Acute inflammation of the appendages most often affects young women who are sexually active. Currently, there is no doubt about the connection between inflammation of the appendages and the method of contraception. When using an IUD, the risk of developing acute salpingitis increases by 1.5-4 times. As for oral contraceptives, many researchers believe that their use reduces the risk of developing inflammation (according to G. Rubin et al., almost 3 times).

Acute inflammation of the appendages often begins after or during menstruation, following invasive diagnostic and treatment methods (curettage of the uterus, hysterosalpingography, hysteroscopy, hydrotubation, etc.), after surgical interventions on the genital apparatus. Patients complain of pain in the lower abdomen, radiating to the sacrum, the inner thighs, and less often to the rectum. In the presence of chlamydial and gonococcal infection, the patient may be bothered by pain in the right hypochondrium due to the development of perihepatitis, accompanying the inflammatory process of the internal genital organs (Fitz-Hugh-Curtis syndrome).

The onset of pain is accompanied by a rise in body temperature from subfebrile to hyperthermia, general weakness, headache, nausea, less often vomiting, and intestinal bloating. Most patients complain of purulent, serous, or bloody discharge from the genital tract.

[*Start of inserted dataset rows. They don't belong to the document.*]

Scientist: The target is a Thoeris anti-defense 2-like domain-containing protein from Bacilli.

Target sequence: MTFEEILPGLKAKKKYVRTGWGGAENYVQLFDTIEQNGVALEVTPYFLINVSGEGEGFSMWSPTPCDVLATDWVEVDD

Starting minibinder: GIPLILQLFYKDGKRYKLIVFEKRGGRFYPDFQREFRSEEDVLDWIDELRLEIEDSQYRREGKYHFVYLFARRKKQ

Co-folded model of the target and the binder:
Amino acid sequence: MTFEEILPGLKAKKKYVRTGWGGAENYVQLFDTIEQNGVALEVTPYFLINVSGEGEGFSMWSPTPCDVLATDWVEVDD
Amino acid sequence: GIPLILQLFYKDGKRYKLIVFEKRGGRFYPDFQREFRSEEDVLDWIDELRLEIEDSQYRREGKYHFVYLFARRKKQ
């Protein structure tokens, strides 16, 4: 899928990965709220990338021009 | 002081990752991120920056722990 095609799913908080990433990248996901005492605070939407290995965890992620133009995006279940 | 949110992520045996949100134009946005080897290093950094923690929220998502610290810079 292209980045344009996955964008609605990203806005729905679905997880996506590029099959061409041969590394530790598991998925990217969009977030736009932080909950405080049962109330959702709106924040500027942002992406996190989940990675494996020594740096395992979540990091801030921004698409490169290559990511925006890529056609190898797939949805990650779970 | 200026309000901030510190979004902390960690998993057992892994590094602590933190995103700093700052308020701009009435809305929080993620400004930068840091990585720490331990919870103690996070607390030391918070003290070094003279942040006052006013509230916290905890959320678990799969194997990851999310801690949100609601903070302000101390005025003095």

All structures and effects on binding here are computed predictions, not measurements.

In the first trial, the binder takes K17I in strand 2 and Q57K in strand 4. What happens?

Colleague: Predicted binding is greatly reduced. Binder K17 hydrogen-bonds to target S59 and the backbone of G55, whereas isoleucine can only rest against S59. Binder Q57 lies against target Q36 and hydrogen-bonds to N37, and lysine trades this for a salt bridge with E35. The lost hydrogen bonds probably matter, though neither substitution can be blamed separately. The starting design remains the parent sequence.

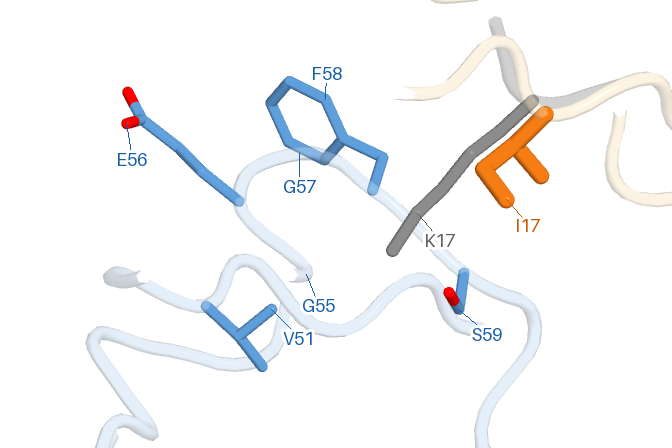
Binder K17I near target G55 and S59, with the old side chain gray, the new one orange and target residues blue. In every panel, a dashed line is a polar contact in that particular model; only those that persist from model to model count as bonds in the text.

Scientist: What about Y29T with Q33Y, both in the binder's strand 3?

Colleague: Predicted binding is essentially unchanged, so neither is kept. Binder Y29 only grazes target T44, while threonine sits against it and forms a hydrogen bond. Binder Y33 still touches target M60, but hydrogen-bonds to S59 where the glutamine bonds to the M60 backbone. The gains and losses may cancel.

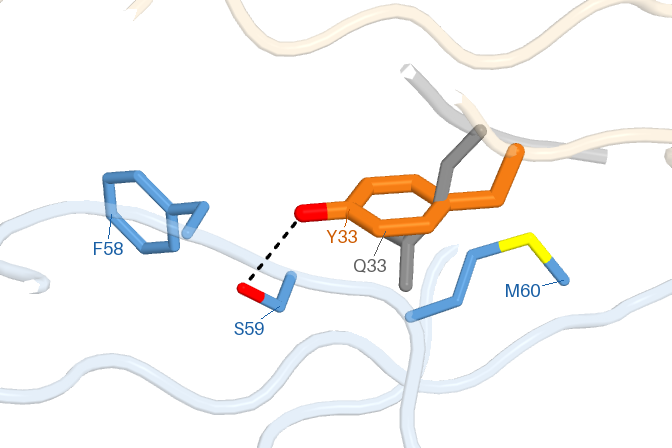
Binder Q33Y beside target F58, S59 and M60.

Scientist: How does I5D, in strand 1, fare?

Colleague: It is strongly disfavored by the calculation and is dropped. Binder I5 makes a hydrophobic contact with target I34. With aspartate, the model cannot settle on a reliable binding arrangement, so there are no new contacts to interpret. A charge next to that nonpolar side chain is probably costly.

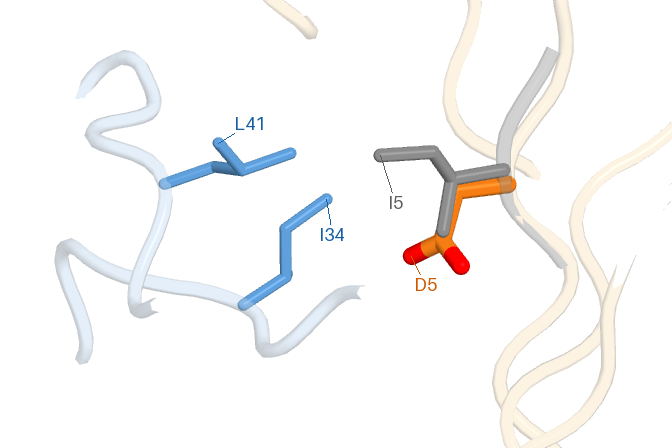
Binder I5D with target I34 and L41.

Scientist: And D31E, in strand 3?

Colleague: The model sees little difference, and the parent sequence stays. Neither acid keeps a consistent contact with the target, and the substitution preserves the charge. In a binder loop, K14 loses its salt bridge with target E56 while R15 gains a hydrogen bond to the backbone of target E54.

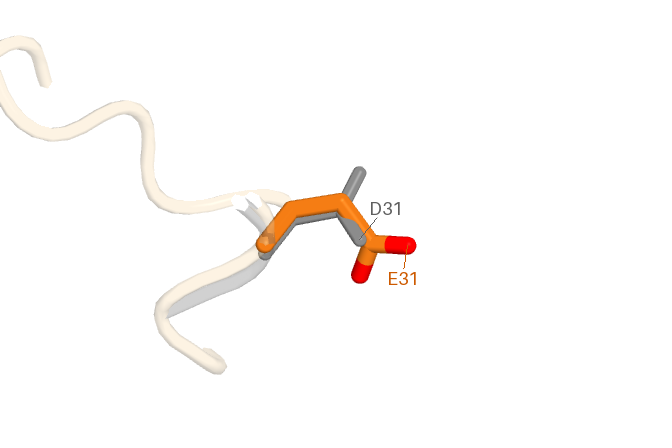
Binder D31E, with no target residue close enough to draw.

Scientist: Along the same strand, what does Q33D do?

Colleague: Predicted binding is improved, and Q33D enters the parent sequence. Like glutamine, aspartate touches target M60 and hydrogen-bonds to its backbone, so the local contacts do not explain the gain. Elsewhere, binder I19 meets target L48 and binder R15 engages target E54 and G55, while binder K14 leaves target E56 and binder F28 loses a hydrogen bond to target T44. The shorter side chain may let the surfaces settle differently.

Exacerbation of chronic inflammation of the appendages has a similar clinical picture, but women often associate the onset of the disease with hypothermia, heavy physical work, mental fatigue, stressful situations. Along with increased pain syndrome, this group of patients is characterized by sleep disorders, appetite, increased irritability, rapid fatigue, inadequate emotional reactions.

Formation of a purulent focus in the appendages may occur with a primary inflammatory process. This may be facilitated by: the nature of the infection (associations of microbial factors); the presence of intrauterine cysts (especially the Lipps type); concomitant genital and extragenital diseases; inadequate therapy.

However, at present, purulent inflammatory foci in the uterine appendages can form gradually as the pathological process deepens. In this case, the duration of remissions of the disease decreases and the frequency of relapses increases. Each subsequent exacerbation is more severe than the previous one: it is accompanied by a temperature reaction, chills, intoxication. Complaints from the colon arise, dysuric disorders may appear.